Use a sample-once, transform/jitter-many. Specifically, for each cascade, ring of grass I had in my landscape grasstype, I made a node-series off a singular/shared point-sampler:

So this begets another question: is it better to have multiple, smaller-cells tiled across a large world, or a single giant volume? With smaller-cells, one might jitter less-times off the same sample-density as the same density with a larger volume tends towards the too-many-instances. With a large volume, one would have to likely lower the density to avoid that, hence jitter many-many times.

This leads to another question, what DOES this thing spit out?
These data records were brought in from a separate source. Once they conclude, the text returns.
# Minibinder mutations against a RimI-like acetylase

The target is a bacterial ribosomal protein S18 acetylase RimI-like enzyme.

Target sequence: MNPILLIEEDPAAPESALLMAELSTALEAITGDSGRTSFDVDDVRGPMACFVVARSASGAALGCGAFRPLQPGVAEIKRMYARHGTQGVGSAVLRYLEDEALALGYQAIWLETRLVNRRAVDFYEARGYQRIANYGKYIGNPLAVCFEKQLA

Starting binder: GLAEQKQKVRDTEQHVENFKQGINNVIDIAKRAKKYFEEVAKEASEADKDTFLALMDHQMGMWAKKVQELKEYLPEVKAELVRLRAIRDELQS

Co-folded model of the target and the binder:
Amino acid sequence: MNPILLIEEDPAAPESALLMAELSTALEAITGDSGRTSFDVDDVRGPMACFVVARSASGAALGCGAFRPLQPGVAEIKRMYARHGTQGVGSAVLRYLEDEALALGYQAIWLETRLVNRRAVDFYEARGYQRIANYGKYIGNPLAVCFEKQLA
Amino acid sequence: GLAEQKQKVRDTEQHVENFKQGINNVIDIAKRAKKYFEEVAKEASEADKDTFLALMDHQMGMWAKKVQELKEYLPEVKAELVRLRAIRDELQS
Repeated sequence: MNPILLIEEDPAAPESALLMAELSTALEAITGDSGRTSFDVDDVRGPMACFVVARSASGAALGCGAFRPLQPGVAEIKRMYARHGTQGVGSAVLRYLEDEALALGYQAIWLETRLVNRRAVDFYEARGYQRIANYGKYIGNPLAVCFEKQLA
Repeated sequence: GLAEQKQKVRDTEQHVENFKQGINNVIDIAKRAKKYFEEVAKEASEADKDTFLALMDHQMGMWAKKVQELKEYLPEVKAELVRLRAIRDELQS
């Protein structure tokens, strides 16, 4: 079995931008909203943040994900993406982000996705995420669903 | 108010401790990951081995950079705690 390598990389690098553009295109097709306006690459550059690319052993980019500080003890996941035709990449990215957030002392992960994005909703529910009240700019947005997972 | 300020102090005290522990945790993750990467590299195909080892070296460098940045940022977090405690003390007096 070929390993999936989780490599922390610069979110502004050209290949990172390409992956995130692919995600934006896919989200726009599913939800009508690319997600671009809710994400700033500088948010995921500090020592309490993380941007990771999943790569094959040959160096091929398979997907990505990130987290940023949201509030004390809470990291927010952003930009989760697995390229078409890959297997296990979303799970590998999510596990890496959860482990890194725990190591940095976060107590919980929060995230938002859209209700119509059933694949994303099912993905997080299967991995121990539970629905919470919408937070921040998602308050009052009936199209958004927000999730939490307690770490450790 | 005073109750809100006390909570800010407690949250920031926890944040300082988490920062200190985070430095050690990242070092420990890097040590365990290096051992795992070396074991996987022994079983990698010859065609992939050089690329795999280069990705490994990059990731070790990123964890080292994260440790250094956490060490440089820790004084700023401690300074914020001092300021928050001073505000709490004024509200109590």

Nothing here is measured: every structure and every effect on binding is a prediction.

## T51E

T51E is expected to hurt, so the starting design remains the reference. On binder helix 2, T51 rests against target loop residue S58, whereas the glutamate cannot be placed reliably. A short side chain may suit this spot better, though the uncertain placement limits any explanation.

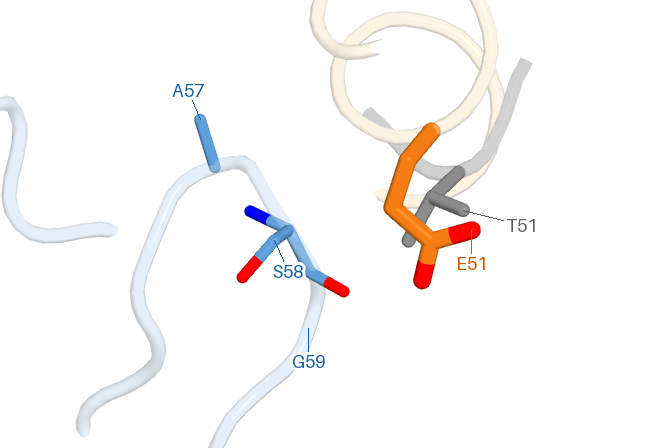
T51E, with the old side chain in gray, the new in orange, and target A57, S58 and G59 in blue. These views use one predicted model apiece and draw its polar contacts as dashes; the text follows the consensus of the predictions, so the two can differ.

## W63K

Is it a dynamic-script it generates/runs some kind of network at runtime or some type of hard-output/reference-able file it can load from (pre-calc’d)? It would seem to inform how complex a script one might want to make? If I have to keep jittering many-many times per the above, that might be poorly-performing if it’s some kind of runtime-network?

FYI, PCG does seem cheaper, netted a few FPS for the same grass-densities as landscape-grass. From what I can see only the landscape-grass has any kind of (async) dynamic-build overhead. For my test-case it seemed to be consistently cheaper for the PCG on the same Foliage stats shared across the two paths:

Landscape-grass:

vs PCG:

For the time being I don’t recommend trying to achieve parity with the landscape grass system using PCG. Just stick with the landscape grass for the time being if possible.

I think in a few engine versions with pcg runtime and gpu generation you’d be able to make the swap a lot easier than trying to do it now.

Don’t forget PCG is not production ready.

FWIW, I did manage to get parity with the grass-density, culling, etc.

However, whilst the data-packer is very handy one is not able to reference height from an RVT to properly place grass on displaced landscape-surfaces; still have to do that in the shader, so no savings there…

Agreed that the experimental tool is experimental, but it IMHO shows good-promise. I tried the options here (Using PCG Generation Modes in Unreal Engine | Unreal Engine 5.4 Documentation | Epic Developer Community), but ended up with 40k pcg-tasks that ended up borking my test-level (was stuck in a crash-loop)…

I can work with the landscape-grass, even though it does incur shader-overhead vs the PCG. :frowning: It IS handy-enough to use a shader to lay it out though… Otherwise there does seem to be a clear and consistent savings in time-spent on the same stat tasks between the two methods, with PCG coming out ahead.